Do You Know How Long It Took to Develop Word for Windows 1.0?

Those of us who work in software live in a world of lean practices. We are encouraged to prototype, fail fast and iterate. We have seen software-based companies go from an idea in a kid’s brain to a billion dollar business in the time it would have taken him to get a college degree. Of course, those are the outliers on the positive side. For every extremely successful software project there are a large number of failed ones that we’ll never hear about.

There are also projects that managed to survive only because they had the backing of an already successful company, flush with cash. Microsoft Word for Windows could be a good example. Not many people know the story of what would become one of the most widely used software products ever. I learned about it from a case study for my Software Project Management class in 1997, what follows is my summary (original here, or Google it).

In September of 1984 Bill Gates wanted a word processor that would run on Windows (being developed at the time). He gave the project to John Hunt, Andrew Hermann and Lee Arthurs. Greg Slyngstad (who would later become the program manager for the project) said:

Gates put three real hotshots on the project. Hunt, who had single-handedly written the first version of PC Word, became the project manager. Arthurs, who had a Ph.D. in psychology, was responsible for user interface and documentation. Hermann had been at Wang and was supposed to know the word proces­sor business inside and out.

The project was codenamed Cashmere, and it was scheduled to take a year or less. At this point you can probably guess that this did not happen. The scope for the project turned out to be too ambitious. At the end of the first year, all the team had to show for their efforts were some design papers. The design included features such as email, spreadsheet capabilities, document protection, and much more. Hunt left the project in the summer of ’86. Slyngstad came on board, along with Doug Kurtz (lead developer for the DOS version of Word), and other MS stars. The new team decided to throw away all the work done to date, and start from the Word for Macintosh codebase. The project was renamed to Opus, and was staffed mostly with new hires.
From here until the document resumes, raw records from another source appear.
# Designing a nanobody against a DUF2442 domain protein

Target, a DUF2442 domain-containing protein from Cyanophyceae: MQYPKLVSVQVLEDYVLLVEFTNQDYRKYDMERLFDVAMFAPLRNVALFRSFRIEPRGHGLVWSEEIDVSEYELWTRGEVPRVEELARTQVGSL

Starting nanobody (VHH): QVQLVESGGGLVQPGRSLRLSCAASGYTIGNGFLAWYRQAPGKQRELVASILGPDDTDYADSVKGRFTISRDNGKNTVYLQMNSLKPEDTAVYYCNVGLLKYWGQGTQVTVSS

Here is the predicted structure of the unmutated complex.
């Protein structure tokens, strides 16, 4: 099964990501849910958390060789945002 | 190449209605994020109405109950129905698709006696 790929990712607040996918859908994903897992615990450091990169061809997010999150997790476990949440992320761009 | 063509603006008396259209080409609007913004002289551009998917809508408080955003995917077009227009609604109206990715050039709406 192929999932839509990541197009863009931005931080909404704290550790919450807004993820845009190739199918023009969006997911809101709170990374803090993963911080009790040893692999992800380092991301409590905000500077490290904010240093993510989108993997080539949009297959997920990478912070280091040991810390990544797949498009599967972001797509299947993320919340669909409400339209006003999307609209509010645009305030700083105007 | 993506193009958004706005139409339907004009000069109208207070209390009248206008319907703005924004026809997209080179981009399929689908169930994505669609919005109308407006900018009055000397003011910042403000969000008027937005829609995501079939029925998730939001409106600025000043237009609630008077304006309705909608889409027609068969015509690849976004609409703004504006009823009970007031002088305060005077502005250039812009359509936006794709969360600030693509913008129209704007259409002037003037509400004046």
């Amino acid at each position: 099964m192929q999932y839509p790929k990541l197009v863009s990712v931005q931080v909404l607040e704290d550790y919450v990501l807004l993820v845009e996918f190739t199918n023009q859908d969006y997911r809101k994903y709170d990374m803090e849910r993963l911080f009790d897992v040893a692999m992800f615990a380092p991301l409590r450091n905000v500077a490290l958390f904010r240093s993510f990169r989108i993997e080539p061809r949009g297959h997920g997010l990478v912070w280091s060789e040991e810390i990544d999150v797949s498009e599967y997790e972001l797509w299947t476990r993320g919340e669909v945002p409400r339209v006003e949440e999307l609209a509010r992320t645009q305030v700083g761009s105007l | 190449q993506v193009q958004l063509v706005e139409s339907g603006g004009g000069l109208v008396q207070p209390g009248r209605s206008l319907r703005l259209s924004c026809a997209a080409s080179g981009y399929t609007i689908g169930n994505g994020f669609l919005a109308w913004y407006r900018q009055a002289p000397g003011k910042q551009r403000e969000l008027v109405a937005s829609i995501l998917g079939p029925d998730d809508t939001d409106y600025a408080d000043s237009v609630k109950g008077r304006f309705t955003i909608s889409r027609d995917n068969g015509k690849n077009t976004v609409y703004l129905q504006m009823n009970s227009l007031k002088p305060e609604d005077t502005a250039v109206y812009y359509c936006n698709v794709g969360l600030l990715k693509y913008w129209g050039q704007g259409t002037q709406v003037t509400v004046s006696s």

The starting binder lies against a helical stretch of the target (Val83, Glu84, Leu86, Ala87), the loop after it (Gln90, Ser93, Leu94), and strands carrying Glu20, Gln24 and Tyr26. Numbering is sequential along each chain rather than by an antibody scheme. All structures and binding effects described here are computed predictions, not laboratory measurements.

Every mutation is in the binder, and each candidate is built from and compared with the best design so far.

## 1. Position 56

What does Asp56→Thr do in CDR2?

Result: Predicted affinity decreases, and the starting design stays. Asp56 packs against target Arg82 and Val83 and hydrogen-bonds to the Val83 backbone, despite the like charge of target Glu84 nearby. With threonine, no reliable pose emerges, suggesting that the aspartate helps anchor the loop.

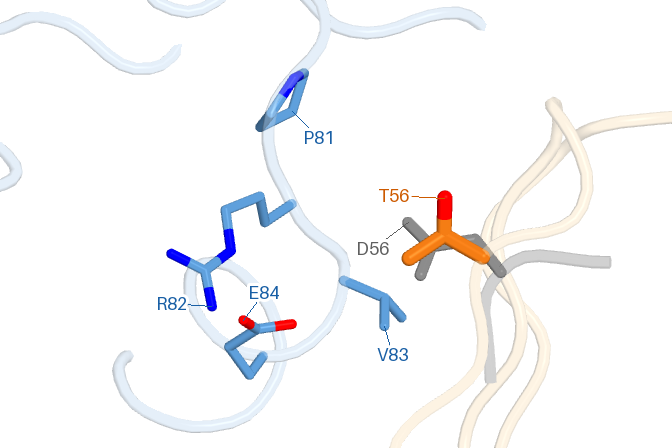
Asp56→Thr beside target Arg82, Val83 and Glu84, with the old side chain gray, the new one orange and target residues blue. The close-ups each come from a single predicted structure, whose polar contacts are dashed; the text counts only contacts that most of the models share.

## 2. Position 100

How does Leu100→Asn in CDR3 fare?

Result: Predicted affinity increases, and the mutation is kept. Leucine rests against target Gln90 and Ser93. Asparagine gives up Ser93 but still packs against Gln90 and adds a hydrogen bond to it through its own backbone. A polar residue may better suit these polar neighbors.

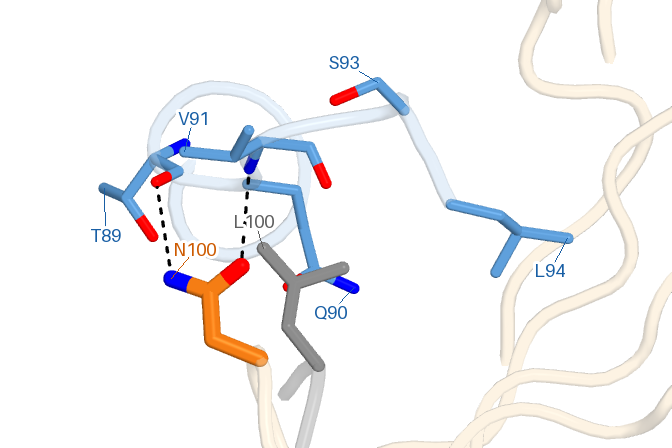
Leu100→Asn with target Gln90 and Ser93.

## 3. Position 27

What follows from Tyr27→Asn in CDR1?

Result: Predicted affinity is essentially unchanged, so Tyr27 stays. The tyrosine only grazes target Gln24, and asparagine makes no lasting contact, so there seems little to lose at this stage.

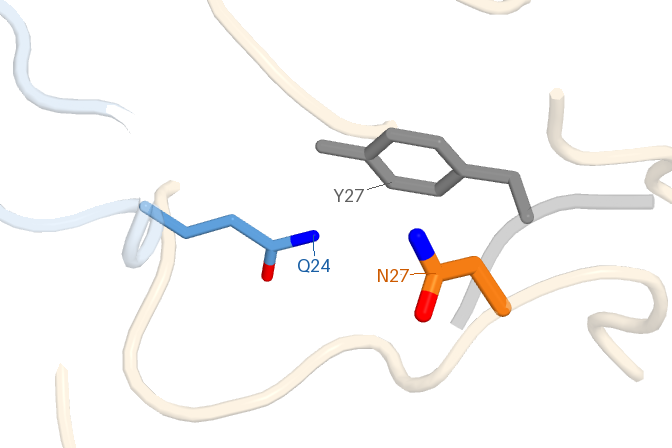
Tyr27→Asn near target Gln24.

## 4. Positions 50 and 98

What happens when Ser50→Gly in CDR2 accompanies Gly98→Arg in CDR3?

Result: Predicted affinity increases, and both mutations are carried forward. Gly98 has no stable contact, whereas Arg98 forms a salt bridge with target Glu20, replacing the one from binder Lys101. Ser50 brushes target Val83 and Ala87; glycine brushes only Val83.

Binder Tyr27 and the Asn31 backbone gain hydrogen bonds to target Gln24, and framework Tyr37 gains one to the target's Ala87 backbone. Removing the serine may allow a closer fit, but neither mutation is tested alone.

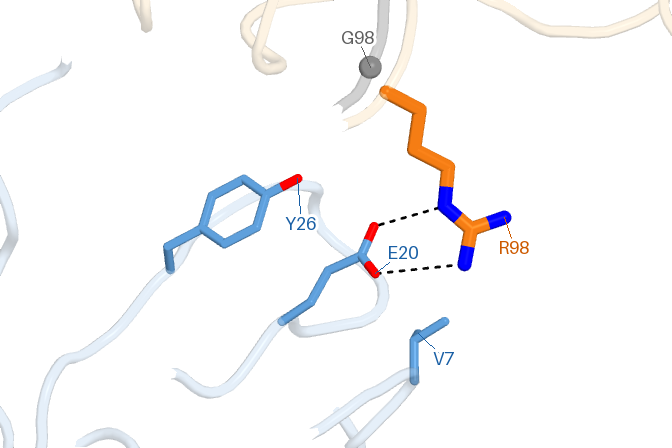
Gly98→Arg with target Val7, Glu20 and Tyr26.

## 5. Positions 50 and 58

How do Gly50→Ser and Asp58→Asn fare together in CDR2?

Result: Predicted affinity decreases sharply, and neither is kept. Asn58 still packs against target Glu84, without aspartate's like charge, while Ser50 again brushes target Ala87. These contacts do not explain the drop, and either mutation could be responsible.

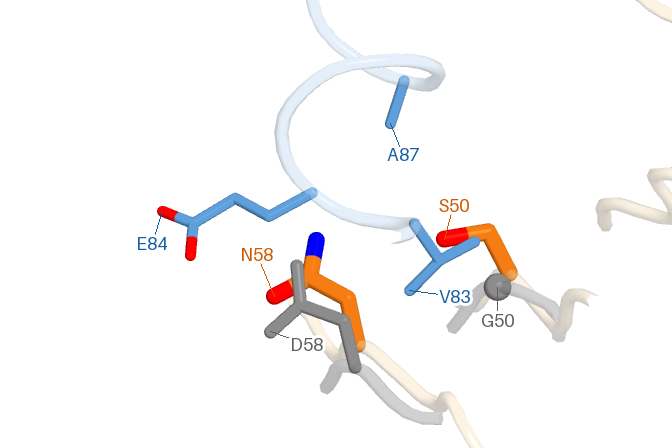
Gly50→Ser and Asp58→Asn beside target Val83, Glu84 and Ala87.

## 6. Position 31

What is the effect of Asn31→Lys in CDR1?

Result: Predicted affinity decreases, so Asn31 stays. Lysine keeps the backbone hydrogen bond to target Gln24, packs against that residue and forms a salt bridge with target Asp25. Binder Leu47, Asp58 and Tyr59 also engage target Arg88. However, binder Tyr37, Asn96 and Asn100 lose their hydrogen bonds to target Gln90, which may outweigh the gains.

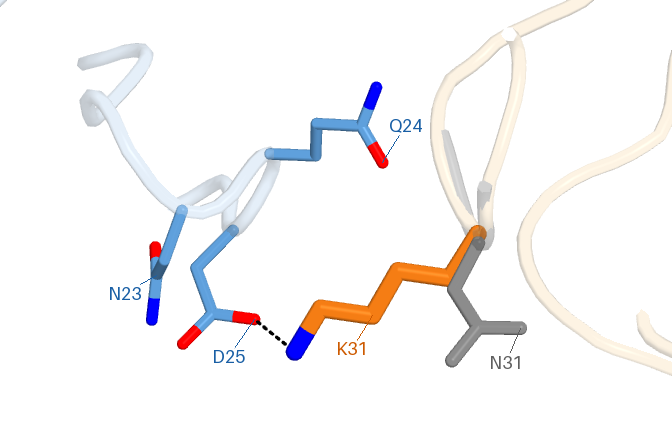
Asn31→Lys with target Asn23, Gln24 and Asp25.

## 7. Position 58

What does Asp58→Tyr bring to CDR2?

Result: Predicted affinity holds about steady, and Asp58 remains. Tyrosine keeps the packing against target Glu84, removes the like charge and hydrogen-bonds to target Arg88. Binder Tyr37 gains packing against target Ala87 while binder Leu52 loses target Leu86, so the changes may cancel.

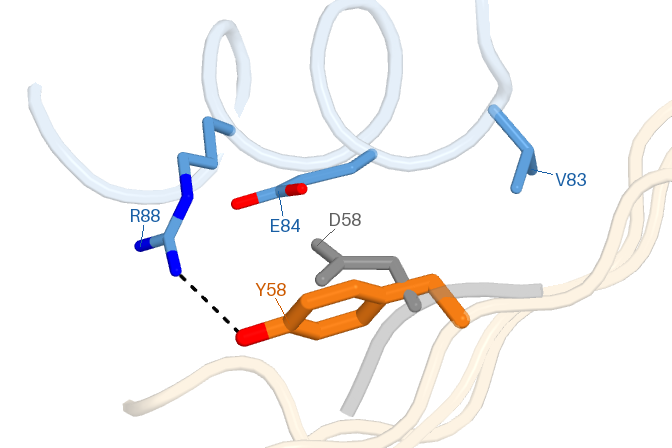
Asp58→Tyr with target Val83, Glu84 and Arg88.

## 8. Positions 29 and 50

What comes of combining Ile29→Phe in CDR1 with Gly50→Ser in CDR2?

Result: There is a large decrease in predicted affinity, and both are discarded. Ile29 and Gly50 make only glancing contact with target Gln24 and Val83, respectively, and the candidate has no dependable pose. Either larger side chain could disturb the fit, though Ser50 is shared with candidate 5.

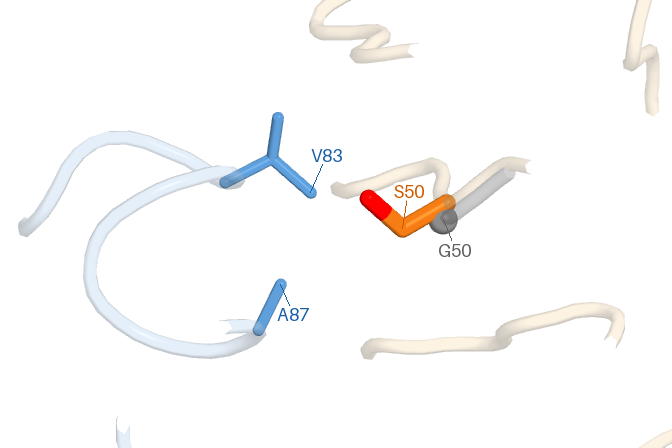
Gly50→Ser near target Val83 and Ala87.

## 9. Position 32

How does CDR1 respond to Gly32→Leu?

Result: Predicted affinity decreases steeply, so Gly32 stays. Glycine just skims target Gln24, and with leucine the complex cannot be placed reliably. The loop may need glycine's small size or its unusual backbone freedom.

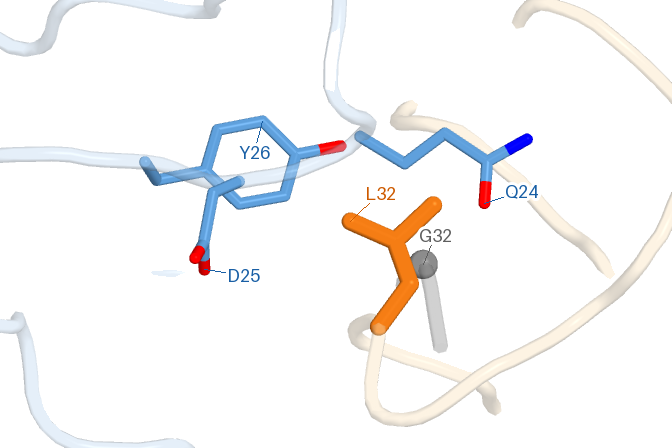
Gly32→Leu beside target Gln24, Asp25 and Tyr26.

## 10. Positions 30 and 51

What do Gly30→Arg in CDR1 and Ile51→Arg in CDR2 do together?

The next year went by as the team wrote a new spec for the product. Soon it was 1988, and the team was under extreme pressure to deliver. One development manager put it this way:

Opus got into a mode that I call “Infinite Defects,” When you put a lot of schedule pressure on developers, they tend to do the minimum amount of work necessary on a feature. When it works well enough to demonstrate, they consider it done and the feature is checked off on the schedule. The inevitable bugs months later are seen as unrelated. Even worse, by the time the bugs are discovered, the developers can’t remember their code so it takes them a lot longer to fix. Furthermore, the schedule is thrown off because that feature was supposed to be finished.
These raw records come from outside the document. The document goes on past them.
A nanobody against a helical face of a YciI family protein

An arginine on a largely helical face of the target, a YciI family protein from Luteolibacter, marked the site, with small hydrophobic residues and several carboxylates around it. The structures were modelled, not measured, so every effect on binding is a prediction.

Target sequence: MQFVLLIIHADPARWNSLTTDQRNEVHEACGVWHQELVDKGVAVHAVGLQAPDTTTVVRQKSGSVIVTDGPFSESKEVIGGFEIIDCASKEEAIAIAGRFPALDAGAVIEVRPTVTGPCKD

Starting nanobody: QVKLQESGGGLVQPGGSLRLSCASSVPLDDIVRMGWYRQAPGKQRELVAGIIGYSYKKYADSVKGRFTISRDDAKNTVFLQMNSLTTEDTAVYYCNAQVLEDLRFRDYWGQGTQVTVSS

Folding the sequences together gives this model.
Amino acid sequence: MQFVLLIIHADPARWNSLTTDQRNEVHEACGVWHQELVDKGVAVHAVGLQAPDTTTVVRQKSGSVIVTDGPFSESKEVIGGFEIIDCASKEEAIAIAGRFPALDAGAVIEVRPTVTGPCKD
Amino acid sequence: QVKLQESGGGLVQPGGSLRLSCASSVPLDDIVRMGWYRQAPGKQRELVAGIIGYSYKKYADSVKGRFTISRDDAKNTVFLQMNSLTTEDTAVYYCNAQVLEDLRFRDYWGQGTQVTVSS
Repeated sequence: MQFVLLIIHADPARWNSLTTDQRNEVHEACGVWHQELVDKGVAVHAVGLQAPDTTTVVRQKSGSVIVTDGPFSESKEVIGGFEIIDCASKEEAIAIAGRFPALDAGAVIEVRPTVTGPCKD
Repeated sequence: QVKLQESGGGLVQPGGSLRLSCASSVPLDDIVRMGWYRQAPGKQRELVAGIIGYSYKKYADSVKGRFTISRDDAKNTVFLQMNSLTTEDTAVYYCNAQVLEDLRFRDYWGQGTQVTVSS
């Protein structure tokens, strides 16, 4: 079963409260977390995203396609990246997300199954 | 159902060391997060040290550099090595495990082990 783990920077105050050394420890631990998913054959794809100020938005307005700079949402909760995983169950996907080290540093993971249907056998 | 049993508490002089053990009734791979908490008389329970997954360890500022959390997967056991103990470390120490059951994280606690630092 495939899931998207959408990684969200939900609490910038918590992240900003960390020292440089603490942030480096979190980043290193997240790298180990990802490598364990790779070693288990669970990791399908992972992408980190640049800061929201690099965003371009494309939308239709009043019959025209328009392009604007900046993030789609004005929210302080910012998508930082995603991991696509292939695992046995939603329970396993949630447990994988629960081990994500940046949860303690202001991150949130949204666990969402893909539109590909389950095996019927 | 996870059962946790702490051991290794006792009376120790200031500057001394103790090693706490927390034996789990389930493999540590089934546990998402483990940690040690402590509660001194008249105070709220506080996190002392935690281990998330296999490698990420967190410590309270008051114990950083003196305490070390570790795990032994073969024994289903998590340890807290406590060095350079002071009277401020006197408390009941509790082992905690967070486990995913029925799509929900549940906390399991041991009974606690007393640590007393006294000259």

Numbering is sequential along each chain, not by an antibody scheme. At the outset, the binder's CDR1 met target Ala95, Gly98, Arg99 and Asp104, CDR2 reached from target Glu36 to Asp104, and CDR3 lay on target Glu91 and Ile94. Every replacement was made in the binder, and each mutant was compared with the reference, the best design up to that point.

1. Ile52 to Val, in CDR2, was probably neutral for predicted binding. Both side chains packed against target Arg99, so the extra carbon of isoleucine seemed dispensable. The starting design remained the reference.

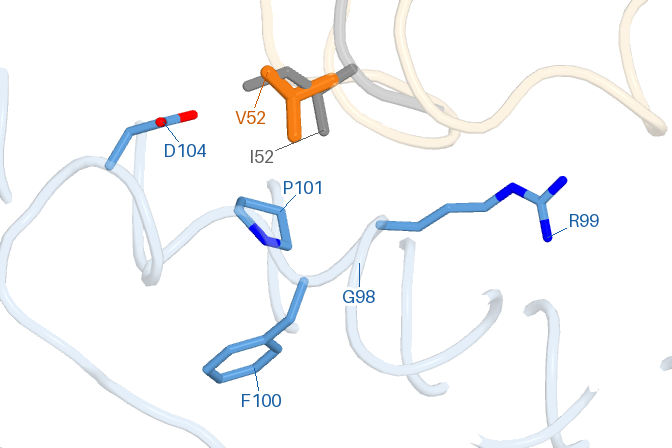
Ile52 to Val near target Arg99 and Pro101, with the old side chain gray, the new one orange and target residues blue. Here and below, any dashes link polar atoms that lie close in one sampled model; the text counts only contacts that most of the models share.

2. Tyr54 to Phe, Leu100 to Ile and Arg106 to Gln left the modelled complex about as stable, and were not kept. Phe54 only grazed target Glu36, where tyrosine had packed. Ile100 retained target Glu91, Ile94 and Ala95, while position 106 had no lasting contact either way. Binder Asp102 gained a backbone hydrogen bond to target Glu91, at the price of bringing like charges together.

To make a long story short, the project was deemed “code complete” in late ’88, but it was full of bugs. It took one full year to stabilize it enough for release. The release date was November 30, 1989. This is more than five years after the start date, and four years behind schedule. Needless to say, this project taught Microsoft a number of valuable lessons. Their software development process improved tremendously over the next decade. A blue screen of death here and there is nothing compared to the above 🙂

You’d think the software industry as a whole has improved enough that schedules no longer stretch by 5x. If you work in software, you know it still happens. Why? Hint: not because of the explanation given in what was the Quora Answer of the Day a few weeks ago. If only it were that simple. A much better argument was made (in 1986!) by Fred Brooks: No Silver Bullet – Essence and Accidents of Software Engineering.”